As an unintentional spokesperson for this form of parenting I do admit that it seems to be working well. Ezra is confident, adventurous, happy, outgoing, inquisitive, and healthy.  In addition, Attachment Parenting has made incorporating Ezra into our lives without too much disruption easier.  Since we have always emphasized routine rather than a strict schedule, Ezra is pretty flexible when he naps or has a meal.   Since Ezra feels his “home” is with us, he is pretty comfortable in new surroundings, and traveling is easy since we do not have or need a stroller, portable crib and all the accessories that require the investment in a minivan.

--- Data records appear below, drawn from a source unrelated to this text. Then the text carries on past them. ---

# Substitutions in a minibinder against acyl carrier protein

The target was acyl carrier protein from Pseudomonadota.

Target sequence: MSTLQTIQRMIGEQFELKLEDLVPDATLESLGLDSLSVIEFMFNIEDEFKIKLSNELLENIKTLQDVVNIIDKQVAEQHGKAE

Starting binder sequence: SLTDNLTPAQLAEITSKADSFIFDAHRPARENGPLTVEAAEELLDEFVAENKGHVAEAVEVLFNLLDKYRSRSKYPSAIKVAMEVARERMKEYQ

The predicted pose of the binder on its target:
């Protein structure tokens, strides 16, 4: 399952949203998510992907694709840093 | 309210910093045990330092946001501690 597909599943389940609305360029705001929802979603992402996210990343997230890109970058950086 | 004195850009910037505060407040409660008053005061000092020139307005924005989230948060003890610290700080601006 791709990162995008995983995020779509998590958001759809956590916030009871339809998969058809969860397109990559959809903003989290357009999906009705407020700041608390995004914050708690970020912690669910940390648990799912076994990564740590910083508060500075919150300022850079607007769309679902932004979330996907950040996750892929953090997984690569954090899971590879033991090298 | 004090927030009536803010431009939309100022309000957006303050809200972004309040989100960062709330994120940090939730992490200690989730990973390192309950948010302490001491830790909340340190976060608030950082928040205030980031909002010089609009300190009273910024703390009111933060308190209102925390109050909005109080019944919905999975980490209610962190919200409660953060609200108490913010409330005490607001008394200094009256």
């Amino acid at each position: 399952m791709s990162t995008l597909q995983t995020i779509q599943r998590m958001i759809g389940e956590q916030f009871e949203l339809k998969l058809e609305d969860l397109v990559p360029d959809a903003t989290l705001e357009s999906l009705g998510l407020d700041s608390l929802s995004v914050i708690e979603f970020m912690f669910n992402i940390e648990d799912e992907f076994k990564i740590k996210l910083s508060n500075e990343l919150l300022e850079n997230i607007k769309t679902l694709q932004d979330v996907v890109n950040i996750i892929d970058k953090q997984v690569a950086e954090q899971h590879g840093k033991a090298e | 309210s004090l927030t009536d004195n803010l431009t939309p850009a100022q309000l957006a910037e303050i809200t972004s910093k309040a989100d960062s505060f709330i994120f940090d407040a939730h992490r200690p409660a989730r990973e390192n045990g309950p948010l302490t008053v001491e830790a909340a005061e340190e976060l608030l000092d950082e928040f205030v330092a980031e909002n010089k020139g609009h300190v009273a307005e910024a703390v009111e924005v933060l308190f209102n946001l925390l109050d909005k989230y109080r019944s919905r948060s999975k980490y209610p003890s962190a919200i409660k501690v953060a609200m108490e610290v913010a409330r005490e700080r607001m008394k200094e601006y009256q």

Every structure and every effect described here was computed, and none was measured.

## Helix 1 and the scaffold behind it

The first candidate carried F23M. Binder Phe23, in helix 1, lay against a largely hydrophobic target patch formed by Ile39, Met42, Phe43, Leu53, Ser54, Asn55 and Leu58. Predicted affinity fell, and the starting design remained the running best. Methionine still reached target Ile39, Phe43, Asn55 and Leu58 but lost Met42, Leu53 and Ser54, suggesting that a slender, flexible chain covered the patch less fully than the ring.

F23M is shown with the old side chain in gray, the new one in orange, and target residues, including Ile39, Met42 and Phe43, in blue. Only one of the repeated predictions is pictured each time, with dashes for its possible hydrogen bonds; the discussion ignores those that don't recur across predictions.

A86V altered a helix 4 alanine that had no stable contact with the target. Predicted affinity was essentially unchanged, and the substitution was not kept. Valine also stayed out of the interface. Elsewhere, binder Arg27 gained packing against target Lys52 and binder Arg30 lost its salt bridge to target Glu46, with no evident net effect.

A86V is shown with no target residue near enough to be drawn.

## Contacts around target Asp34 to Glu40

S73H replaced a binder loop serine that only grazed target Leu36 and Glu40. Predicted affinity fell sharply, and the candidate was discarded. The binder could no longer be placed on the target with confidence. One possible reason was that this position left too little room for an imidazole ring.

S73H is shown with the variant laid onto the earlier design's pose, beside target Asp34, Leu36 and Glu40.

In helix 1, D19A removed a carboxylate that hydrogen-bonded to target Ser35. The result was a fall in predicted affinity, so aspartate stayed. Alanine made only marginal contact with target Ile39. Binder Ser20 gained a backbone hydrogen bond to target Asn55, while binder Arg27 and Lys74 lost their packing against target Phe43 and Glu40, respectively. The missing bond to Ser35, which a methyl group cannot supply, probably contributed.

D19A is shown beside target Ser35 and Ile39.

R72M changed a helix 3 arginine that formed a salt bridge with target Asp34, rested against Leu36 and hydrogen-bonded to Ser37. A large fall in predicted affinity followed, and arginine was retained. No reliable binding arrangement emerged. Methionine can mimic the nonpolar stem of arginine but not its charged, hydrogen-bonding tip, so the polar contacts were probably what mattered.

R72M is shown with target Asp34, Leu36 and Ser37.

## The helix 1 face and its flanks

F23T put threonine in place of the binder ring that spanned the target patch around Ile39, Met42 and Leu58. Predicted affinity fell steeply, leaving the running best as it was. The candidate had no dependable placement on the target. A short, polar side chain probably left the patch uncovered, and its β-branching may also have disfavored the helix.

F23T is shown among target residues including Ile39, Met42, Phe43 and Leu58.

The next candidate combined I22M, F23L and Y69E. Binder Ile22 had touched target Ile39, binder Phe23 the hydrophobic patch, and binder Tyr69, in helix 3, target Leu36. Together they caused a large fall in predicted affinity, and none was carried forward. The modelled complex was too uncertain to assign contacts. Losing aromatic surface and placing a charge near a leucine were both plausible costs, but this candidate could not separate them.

I recently met a mother with two sons, now 12 and 16.  Both boys were raised as attachment kids. She has a great relationship with her now teen-age children whom she describes as well adjusted, confident, happy, and independent people.  Traits all parents, including this mother, Amanda and I, hope our children will possess.  Though these traits do have one (admittedly selfish) downside, she points out.  Her 16 year old who is now away for school is already so self-sufficient that she rarely hears from him.  The attachment kid eventually detaches and turns into an independent adult.

1 comment:

Dan R-M said...

Absolutely. We can both identify with what you express here. Margo and I read a lot in anticipation of Alten, and the ideas that stuck with us - home birth, family bed, elimination communication, baby-wearing - all sounded very hopeful and a little intimidating, because we only knew one or two folks who did any of them. Now, having practiced them, I can't imagine the bleakness of the alternatives.